Published June 10, 2024

THE constitution of the National Economic Council to review and approve the macroeconomic budgetary framework, as well as proposed federal and provincial development spending plans for 2024-25, gives hope that the announcement of next year’s budget will not be delayed beyond June 12.

Considering that the Annual Plan Coordination Committee had firmed up its macro targets for FY25 at the beginning of this month, the delay in the announcement has been surprising, if not perplexing.

Apparently, it was done to facilitate Prime Minister Shehbaz Sharif undertake his China visit, which had many guessing about its purpose just ahead of the budget presentation. Rumour has it that the visit was undertaken in connection with IMF-dictated budget targets and programme goals concerning Chinese debt and power purchase agreements with Chinese companies.

That the government is making its budget in exceptionally challenging conditions is an understatement. The present macroeconomic environment is probably the most demanding any government has faced in years — despite the newfound economic stability under the IMF’s short-term SBA facility. Macroeconomic conditions remain vulnerable to the slightest shock.

Politically, too, the situation is tough. On the one hand, a court decision has, at least for now, deprived the fledgling government of an absolute majority in parliament. On the other, it must find a balance between stringent IMF demands and the public’s expectations of relief. Caught between a rock and a hard place, the finance managers have repeatedly reassured the people that the burden of ‘adjustments’ to be made in the budget under an agreement with the IMF would fall on the affluent.

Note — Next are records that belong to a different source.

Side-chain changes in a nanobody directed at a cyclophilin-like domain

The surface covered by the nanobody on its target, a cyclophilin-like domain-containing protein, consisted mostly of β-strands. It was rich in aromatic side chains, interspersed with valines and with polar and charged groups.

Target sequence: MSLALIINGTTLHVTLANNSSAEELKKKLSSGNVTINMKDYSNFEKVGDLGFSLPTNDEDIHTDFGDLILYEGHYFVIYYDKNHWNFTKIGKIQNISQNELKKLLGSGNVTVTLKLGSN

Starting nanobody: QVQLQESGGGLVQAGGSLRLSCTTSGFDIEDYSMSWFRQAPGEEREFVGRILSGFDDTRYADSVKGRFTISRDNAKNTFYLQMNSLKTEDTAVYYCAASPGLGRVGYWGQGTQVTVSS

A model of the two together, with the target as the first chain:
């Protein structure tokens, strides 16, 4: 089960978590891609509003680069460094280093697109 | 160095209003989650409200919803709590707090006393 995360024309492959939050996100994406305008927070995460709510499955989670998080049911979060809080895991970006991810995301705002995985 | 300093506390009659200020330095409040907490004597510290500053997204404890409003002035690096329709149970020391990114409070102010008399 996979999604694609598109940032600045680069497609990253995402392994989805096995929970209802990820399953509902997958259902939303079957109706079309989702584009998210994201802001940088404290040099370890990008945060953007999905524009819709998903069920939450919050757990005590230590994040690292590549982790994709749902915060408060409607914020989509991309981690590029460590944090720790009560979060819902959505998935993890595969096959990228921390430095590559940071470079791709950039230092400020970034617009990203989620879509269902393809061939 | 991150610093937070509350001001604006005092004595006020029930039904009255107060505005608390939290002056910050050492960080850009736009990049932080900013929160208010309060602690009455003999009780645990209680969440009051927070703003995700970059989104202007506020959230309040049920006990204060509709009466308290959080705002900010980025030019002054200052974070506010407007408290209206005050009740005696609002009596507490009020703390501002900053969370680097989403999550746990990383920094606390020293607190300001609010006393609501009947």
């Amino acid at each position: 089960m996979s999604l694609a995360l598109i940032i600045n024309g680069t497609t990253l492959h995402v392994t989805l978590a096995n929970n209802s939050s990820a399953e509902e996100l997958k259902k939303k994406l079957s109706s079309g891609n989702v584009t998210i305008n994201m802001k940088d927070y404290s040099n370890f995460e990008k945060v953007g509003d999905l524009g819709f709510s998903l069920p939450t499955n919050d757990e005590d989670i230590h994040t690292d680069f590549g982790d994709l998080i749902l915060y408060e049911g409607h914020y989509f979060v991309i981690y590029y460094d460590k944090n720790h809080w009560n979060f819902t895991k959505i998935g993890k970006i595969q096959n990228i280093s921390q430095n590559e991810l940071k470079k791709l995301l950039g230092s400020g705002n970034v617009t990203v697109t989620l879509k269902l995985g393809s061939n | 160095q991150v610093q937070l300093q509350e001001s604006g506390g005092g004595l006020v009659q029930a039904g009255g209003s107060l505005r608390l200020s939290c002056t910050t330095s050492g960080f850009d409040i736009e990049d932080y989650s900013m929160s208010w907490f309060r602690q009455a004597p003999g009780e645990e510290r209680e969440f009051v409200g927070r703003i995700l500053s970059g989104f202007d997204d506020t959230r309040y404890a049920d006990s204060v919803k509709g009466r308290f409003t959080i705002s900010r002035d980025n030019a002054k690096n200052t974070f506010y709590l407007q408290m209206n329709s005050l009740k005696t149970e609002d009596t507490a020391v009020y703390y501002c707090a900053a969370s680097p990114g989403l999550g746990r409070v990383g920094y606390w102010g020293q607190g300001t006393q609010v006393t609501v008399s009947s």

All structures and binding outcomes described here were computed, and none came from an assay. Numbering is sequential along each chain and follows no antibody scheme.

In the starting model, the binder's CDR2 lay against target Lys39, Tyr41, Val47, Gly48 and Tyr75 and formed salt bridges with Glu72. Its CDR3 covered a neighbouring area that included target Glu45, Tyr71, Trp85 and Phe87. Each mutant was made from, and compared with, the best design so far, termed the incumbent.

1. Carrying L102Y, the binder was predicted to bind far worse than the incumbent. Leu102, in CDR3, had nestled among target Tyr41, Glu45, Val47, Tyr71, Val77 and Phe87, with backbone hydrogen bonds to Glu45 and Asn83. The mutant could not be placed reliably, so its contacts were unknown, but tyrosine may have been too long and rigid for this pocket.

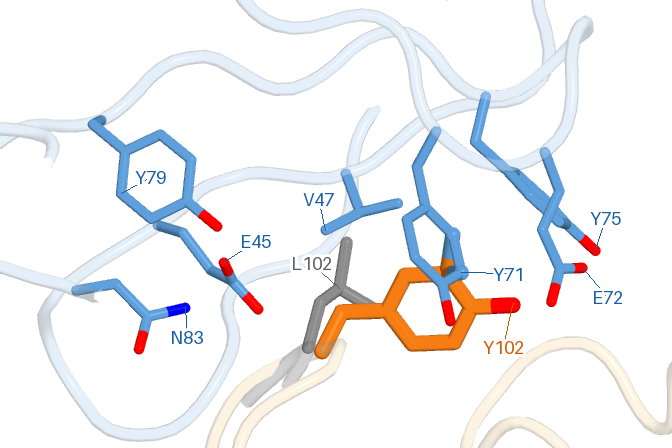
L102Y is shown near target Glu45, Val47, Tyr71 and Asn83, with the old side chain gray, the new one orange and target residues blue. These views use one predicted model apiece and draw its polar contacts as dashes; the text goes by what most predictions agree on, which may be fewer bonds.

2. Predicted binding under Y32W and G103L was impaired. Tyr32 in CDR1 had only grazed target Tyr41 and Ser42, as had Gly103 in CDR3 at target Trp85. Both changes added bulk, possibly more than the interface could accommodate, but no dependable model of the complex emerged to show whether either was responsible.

Yet few have faith in those commitments, given the stern IMF conditions that would require drastic direct and indirect taxation and withdrawal of subsidies in the next budget, and a significant increase in energy prices at the beginning of FY25 to qualify for a new bailout.

In this context, the government’s budget priorities are clear: economic stabilisation by containing the current account deficit in the balance-of-payments, and reduction in the budget deficit and borrowing requirements through primary budget surplus. Stabilisation is crucial for Pakistan to make its external debt payments on time, bring up its dwindling foreign exchange reserves to a safe level, and achieve debt sustainability by narrowing the gap between its income and spending by mobilising additional tax revenue and cutting public expenditure.

It goes without saying that these goals require extensive policy reforms. Both the prime minister and finance minister have time and again expressed their commitment to carrying out the required structural reforms under the new IMF programme. The budget for the next year will be their first test. Many are sceptical of them translating their words into well-defined actions in the budget. Will they prove their doubters wrong?